'''

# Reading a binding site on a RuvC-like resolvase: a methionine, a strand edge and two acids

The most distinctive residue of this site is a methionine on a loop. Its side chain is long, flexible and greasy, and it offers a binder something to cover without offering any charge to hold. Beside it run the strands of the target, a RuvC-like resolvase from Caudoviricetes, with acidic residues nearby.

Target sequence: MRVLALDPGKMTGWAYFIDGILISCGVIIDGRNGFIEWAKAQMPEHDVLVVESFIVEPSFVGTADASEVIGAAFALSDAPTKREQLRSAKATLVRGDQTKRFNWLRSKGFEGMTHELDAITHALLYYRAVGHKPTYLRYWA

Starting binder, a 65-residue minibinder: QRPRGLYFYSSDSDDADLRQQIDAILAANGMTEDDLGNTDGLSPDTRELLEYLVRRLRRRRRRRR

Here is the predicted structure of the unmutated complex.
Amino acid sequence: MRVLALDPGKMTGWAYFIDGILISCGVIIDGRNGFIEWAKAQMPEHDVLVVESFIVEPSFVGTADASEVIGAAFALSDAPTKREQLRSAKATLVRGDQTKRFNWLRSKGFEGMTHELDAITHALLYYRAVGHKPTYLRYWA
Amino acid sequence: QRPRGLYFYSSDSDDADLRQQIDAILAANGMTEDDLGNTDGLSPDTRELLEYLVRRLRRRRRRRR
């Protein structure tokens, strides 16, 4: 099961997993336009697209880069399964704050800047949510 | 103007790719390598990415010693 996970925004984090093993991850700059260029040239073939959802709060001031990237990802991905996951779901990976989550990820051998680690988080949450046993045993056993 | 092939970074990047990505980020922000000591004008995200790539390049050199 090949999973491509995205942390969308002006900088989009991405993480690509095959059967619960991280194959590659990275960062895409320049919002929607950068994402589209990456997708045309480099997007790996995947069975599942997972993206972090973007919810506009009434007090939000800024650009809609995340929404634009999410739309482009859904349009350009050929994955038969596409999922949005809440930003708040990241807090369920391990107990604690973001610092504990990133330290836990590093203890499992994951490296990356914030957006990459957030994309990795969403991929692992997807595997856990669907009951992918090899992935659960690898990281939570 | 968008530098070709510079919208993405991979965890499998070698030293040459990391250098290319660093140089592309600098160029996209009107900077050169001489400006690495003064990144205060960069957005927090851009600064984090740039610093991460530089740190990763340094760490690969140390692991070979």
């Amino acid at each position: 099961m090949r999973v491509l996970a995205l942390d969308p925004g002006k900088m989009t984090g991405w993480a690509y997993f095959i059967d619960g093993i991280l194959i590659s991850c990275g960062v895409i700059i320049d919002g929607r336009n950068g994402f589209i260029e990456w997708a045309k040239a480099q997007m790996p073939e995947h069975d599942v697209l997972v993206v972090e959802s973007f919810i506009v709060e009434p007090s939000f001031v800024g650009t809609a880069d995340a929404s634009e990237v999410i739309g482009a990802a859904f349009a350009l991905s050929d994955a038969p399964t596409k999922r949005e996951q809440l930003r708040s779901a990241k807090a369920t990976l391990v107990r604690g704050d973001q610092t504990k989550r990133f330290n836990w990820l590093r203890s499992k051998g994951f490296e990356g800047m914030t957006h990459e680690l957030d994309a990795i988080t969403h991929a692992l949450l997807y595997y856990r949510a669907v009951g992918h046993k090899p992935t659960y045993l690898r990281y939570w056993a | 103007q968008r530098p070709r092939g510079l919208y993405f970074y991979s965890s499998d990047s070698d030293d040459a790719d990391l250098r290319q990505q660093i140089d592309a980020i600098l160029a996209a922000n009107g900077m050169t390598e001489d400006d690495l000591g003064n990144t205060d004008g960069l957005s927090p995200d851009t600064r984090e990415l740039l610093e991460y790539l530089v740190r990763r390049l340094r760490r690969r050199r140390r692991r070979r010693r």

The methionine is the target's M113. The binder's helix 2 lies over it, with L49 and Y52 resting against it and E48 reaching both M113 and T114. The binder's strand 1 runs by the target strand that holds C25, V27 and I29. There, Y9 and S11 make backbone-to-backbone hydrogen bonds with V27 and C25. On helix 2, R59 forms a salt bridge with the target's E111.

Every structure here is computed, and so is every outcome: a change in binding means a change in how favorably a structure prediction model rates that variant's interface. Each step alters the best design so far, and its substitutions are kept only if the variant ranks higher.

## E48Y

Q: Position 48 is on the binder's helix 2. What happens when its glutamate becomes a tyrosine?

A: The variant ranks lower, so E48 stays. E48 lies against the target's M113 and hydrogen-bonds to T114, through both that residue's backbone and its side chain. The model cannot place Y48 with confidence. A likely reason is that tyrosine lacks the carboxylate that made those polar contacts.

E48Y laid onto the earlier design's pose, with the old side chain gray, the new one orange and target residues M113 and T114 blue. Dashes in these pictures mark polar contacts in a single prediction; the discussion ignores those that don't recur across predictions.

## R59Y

'''
'''

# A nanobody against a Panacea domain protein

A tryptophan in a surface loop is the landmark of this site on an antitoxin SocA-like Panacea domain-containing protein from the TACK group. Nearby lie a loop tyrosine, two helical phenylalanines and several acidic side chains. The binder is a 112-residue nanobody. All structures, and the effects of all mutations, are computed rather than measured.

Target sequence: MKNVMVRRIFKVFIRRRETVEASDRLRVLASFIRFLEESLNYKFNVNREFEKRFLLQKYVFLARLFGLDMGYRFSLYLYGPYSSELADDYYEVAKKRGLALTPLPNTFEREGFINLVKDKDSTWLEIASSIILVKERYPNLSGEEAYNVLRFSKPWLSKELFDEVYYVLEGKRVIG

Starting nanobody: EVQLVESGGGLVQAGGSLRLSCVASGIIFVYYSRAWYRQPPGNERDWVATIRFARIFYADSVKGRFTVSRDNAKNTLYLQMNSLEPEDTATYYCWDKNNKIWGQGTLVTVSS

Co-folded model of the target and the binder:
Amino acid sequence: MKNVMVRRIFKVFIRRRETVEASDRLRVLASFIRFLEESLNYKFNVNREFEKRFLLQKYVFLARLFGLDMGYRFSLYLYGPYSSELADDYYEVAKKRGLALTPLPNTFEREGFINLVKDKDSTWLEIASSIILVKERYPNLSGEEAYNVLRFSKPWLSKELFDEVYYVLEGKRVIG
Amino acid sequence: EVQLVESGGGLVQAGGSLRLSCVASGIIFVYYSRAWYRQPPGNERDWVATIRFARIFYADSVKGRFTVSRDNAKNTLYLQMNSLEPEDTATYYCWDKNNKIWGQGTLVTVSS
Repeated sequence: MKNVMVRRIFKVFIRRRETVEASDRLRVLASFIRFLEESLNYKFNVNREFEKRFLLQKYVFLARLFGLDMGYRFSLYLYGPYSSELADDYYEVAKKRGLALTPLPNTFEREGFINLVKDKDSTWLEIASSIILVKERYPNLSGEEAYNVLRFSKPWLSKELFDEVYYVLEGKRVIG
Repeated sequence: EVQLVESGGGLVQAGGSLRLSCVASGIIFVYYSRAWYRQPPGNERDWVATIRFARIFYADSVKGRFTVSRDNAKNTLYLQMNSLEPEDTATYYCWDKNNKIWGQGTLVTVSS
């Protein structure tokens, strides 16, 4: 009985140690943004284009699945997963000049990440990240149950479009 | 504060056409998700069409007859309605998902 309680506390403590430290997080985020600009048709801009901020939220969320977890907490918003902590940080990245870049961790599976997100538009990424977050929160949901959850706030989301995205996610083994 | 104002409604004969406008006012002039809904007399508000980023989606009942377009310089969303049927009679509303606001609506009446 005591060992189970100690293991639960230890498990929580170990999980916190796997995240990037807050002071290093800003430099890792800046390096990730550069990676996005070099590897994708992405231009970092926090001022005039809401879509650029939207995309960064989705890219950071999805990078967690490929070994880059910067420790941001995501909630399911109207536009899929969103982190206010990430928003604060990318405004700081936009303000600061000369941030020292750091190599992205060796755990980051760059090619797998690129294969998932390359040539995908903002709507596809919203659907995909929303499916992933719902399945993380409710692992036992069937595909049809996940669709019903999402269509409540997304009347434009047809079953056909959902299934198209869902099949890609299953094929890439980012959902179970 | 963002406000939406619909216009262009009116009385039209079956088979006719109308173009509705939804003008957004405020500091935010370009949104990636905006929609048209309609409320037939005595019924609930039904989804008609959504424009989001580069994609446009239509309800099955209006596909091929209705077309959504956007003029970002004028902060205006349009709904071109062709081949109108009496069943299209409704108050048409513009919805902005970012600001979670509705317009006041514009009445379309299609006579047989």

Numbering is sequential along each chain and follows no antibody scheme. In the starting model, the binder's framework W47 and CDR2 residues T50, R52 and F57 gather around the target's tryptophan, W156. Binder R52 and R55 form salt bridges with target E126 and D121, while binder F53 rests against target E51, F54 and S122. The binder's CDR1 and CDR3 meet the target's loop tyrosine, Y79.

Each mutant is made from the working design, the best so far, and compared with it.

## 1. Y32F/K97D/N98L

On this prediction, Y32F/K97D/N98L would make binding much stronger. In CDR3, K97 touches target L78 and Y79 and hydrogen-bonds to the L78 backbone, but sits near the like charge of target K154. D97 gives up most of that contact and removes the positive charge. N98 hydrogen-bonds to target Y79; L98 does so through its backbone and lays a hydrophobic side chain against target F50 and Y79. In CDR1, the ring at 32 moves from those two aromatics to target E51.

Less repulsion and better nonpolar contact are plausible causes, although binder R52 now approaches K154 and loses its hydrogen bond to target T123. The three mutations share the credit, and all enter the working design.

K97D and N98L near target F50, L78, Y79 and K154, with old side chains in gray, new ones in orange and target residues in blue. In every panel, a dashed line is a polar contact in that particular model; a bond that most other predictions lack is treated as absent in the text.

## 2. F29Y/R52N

'''

TASK STATEMENT
Return all lines in the data that include the word "mutations".

RESPONSE TO THE EXERCISE
A tryptophan in a surface loop is the landmark of this site on an antitoxin SocA-like Panacea domain-containing protein from the TACK group. Nearby lie a loop tyrosine, two helical phenylalanines and several acidic side chains. The binder is a 112-residue nanobody. All structures, and the effects of all mutations, are computed rather than measured.
Less repulsion and better nonpolar contact are plausible causes, although binder R52 now approaches K154 and loses its hydrogen bond to target T123. The three mutations share the credit, and all enter the working design.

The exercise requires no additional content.